Preheat oven to 350 degrees and place amount desired in a ramekin.


Add a few beer bread croutons. Take a few slices of the beer bread (cut into 1 inch pieces) and toast them in the toaster oven for about 8 minutes.


Top croutons with cheese.


Bake for 8 to 10 minutes or until cheese is melted throughout.


Enjoy with a grilled cheese if you please 😉

Pumpkin Pecan Braid Remake


I’m still trying to use up some of crescent rolls that I had stock piled. Not to mention we received homegrown pecans from my husband’s aunt from Louisiana! And I couldn’t wait any longer, I had to add them to a dish or meal ASAP!

This recipe is a Pillsbury Recipe. I wanted to decrease some of the extra unwanted calories and fat From the original recipe so this is what I came up with. I was able to cut calories down by 28% and decrease the fat content by 32 %, which took the ww plus points from a 9 to a 7.

This recipe yields 6 servings

3/4 cup puréed pumpkin (not pumpkin pie mix!)
1/3 cup brown sugar (not packed) or use Splenda brown sugar (2 1/2 TB)
1 tsp ground high quality cinnamon
1/8 tsp ground ginger
1/8 tsp nutmeg
3 tsp egg substitute
1/3 cup chopped pecans
1 can Pillsbury reduced fat crescent rolls
Egg white wash (one egg white mixed with scant water)

1/3 cup powered sugar
2 tsp skim milk or soy vanilla
1/2 tsp high quality vanilla extract
1 TB chopped pecans

1. Preheat oven to 350 degrees and spray a cookie sheet with cooking spray.

2. In medium bowl add pumpkin, egg substitute, spices, and brown sugar. Mix with spoon.


3. Add chopped pecans and stir to combine.

Set a side.

4. Now open the crescent dough and spread out on baking pan. Made sure to pinch seems together.


5. Add pumpkin filling to center of the pastry dough (3 1/2 inch wide lengthwise) down center of the dough within 1 inch of the ends.
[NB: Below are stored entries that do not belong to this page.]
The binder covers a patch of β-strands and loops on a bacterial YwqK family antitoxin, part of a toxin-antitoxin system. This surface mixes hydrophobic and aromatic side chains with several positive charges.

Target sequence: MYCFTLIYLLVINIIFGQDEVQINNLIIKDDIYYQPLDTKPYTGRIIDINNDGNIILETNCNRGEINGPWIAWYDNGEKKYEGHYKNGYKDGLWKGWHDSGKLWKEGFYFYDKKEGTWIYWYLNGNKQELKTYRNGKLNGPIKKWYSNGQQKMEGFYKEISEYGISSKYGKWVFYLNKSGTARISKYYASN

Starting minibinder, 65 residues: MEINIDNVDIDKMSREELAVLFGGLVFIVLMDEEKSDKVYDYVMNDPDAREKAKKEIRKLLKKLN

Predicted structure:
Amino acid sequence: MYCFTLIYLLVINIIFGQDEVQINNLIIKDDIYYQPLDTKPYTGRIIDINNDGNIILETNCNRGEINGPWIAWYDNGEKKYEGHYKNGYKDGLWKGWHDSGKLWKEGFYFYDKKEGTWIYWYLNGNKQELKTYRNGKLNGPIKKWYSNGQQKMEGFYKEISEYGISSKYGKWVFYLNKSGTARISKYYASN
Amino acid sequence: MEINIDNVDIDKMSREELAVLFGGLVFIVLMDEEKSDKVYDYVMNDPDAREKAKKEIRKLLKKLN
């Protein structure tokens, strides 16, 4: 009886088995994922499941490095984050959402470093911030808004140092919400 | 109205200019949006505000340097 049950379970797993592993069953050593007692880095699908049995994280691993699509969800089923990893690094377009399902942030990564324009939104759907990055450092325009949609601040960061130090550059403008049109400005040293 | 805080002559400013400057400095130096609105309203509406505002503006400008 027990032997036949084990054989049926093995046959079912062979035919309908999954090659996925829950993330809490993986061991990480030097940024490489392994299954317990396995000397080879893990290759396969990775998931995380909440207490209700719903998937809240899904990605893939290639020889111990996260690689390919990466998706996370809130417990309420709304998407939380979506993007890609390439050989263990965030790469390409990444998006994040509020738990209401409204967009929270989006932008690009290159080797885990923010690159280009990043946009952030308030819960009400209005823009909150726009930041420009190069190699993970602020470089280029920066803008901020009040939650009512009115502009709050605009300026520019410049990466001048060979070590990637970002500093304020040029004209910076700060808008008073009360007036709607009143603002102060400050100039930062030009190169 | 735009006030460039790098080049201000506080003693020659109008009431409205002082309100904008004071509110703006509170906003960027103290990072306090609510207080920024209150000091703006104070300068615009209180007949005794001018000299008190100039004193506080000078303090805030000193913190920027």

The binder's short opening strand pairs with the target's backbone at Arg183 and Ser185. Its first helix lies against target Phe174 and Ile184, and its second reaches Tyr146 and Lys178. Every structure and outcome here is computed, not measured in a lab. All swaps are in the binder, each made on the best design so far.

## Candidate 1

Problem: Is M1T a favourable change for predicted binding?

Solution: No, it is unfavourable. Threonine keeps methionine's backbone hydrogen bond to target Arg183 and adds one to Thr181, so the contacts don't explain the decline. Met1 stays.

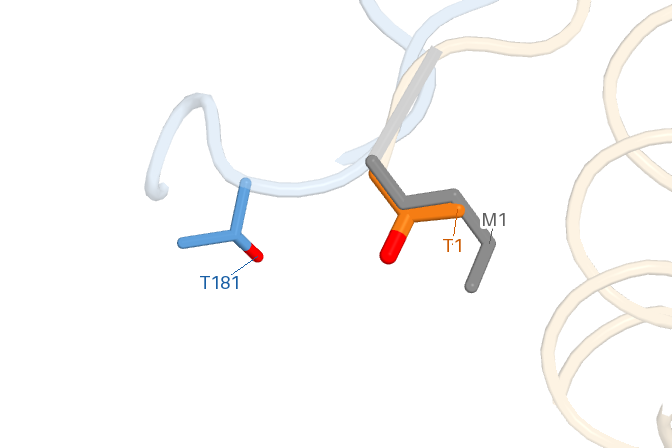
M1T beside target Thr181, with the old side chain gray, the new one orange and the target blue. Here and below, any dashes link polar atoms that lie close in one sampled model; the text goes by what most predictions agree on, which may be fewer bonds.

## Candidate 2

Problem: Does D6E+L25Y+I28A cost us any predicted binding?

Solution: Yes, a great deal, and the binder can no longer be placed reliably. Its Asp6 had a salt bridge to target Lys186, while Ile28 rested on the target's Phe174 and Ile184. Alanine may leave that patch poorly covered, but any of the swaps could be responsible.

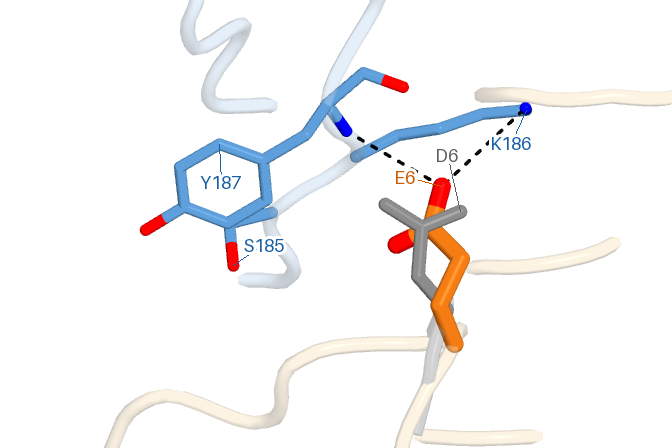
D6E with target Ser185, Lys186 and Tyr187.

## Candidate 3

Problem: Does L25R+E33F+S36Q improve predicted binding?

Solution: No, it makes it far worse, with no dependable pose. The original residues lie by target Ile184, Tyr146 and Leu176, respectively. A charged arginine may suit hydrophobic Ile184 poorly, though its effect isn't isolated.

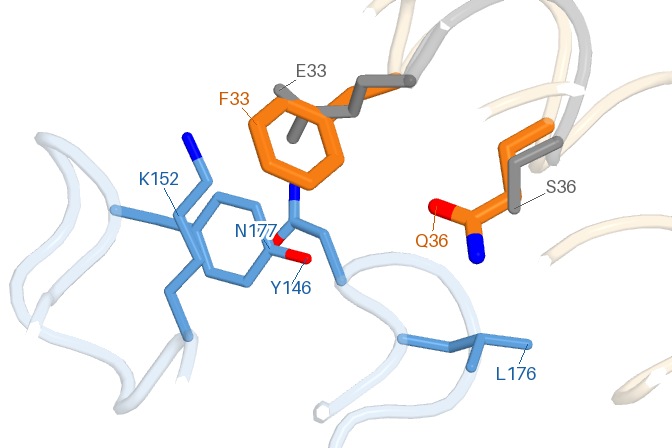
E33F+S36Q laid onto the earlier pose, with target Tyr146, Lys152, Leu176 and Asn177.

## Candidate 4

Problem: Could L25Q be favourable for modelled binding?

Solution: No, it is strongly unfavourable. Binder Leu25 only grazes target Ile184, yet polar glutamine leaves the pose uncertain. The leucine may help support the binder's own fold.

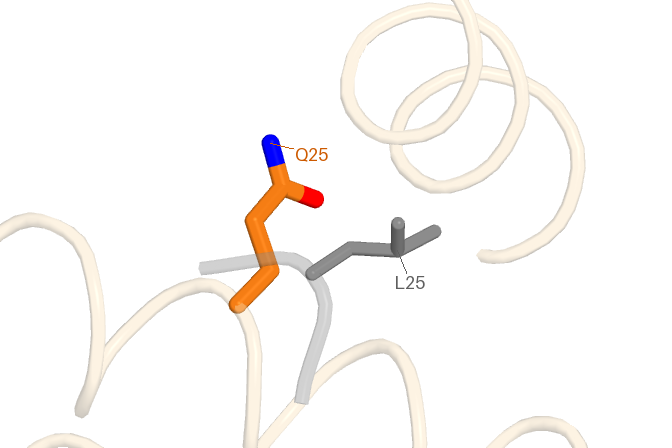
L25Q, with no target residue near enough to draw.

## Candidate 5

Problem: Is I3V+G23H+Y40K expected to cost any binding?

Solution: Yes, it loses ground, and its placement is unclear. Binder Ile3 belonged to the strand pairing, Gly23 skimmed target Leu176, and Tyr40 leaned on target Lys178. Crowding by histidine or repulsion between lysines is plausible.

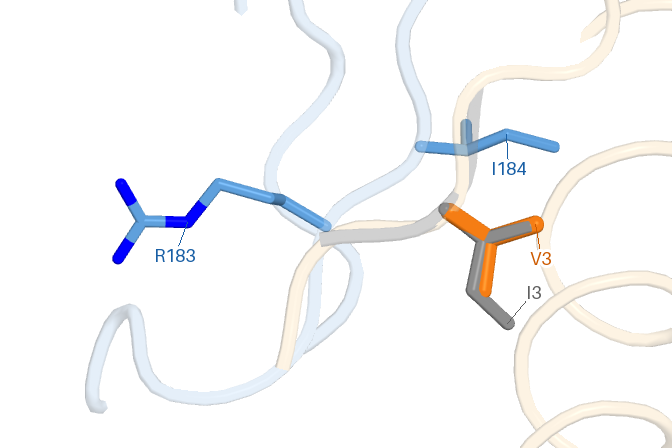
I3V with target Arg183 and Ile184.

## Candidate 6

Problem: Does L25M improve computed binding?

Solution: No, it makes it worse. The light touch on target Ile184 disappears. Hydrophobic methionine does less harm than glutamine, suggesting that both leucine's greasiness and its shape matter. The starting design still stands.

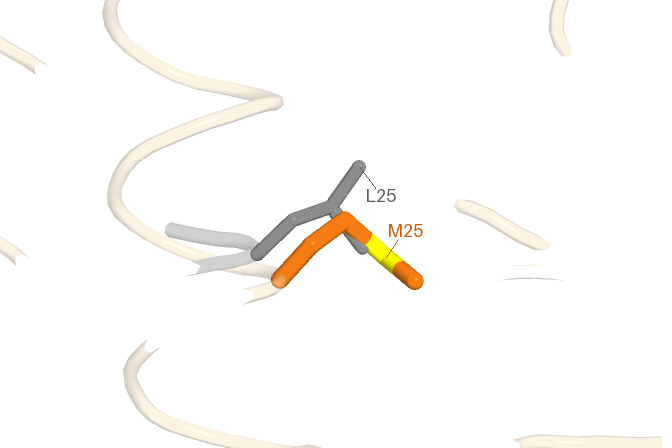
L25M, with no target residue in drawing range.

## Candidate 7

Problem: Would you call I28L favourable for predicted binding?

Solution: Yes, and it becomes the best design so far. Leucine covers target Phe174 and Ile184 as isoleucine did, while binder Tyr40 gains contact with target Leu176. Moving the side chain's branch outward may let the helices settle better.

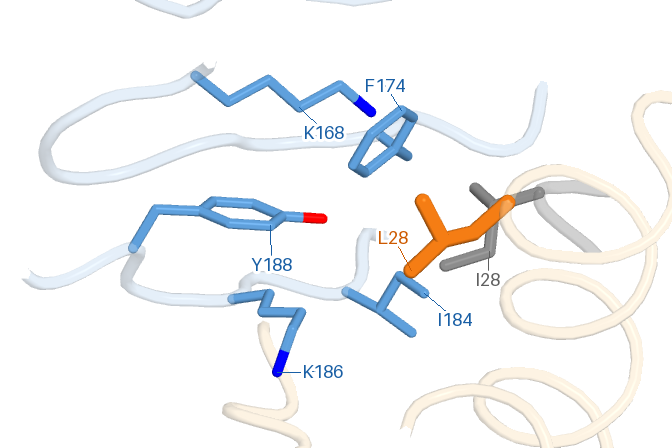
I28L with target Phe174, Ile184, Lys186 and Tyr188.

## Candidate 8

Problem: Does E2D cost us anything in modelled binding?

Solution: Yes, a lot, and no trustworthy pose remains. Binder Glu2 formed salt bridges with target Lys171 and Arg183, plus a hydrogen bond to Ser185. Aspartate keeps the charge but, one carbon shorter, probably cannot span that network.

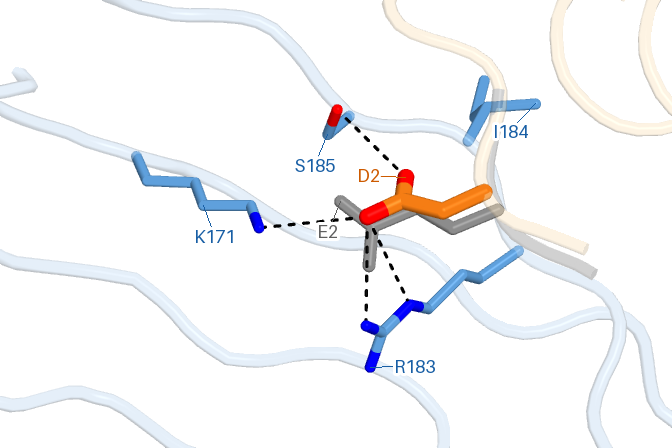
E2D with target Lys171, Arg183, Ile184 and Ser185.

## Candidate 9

6. Take kitchen scissors and make 1 inch cuts down the sides of the rectangle just to the edge of the filling.


7. Fold strips at an angle across filling, overlapping ends and alternating from side to side.


8. Brush with egg wash.

9. Bake in oven for 20 minutes or until golden brown.


10. While the braid is baking mix together milk, vanilla, and powdered sugar. Set a side.


11. Once braid is done removed from cookie sheet and place on platter. Pour the glaze over the braid sprinkle with chopped pecans.





Nutrition Facts


Pumpkin Braid Remake
  6 Servings
Amount Per Serving (7 ww plus points)
  Calories 239.1
  Total Fat 10.9 g
  Saturated Fat 2.5 g
  Polyunsaturated Fat 3.0 g
  Monounsaturated Fat 4.4 g
  Cholesterol 0.1 mg
  Sodium 304.9 mg
  Potassium 66.1 mg
  Total Carbohydrate 37.4 g
  Dietary Fiber 1.6 g
  Sugars 22.0 g
  Protein 4.1 g
  Vitamin A 37.7 %
  Vitamin B-12 0.0 %
  Vitamin B-6 0.9 %
  Vitamin C 0.6 %
  Vitamin D 0.3 %
  Vitamin E 2.0 %
  Calcium 2.4 %
  Copper 5.7 %
  Folate 0.5 %
  Iron 5.9 %
  Magnesium 2.9 %
  Manganese 21.7 %
  Niacin 0.5 %
  Pantothenic Acid     0.7 %
  Phosphorus     2.4 %
  Riboflavin 0.6 %
  Selenium 0.7 %
  Thiamin 3.4 %
  Zinc 2.3 %
*Percent Daily Values are based on a 2,000 calorie diet. Your daily values may be higher or lower depending on your calorie needs.
The original recipe had 330 calorie, 16 grams of fat, 41 grams of carbohydrate, 2 grams of fiber, 5 grams of protein. Previous recipe as website reports was 9 WW plus points.


The calorie amount listed above is entered by using the first ingredients listed on the ingredients list.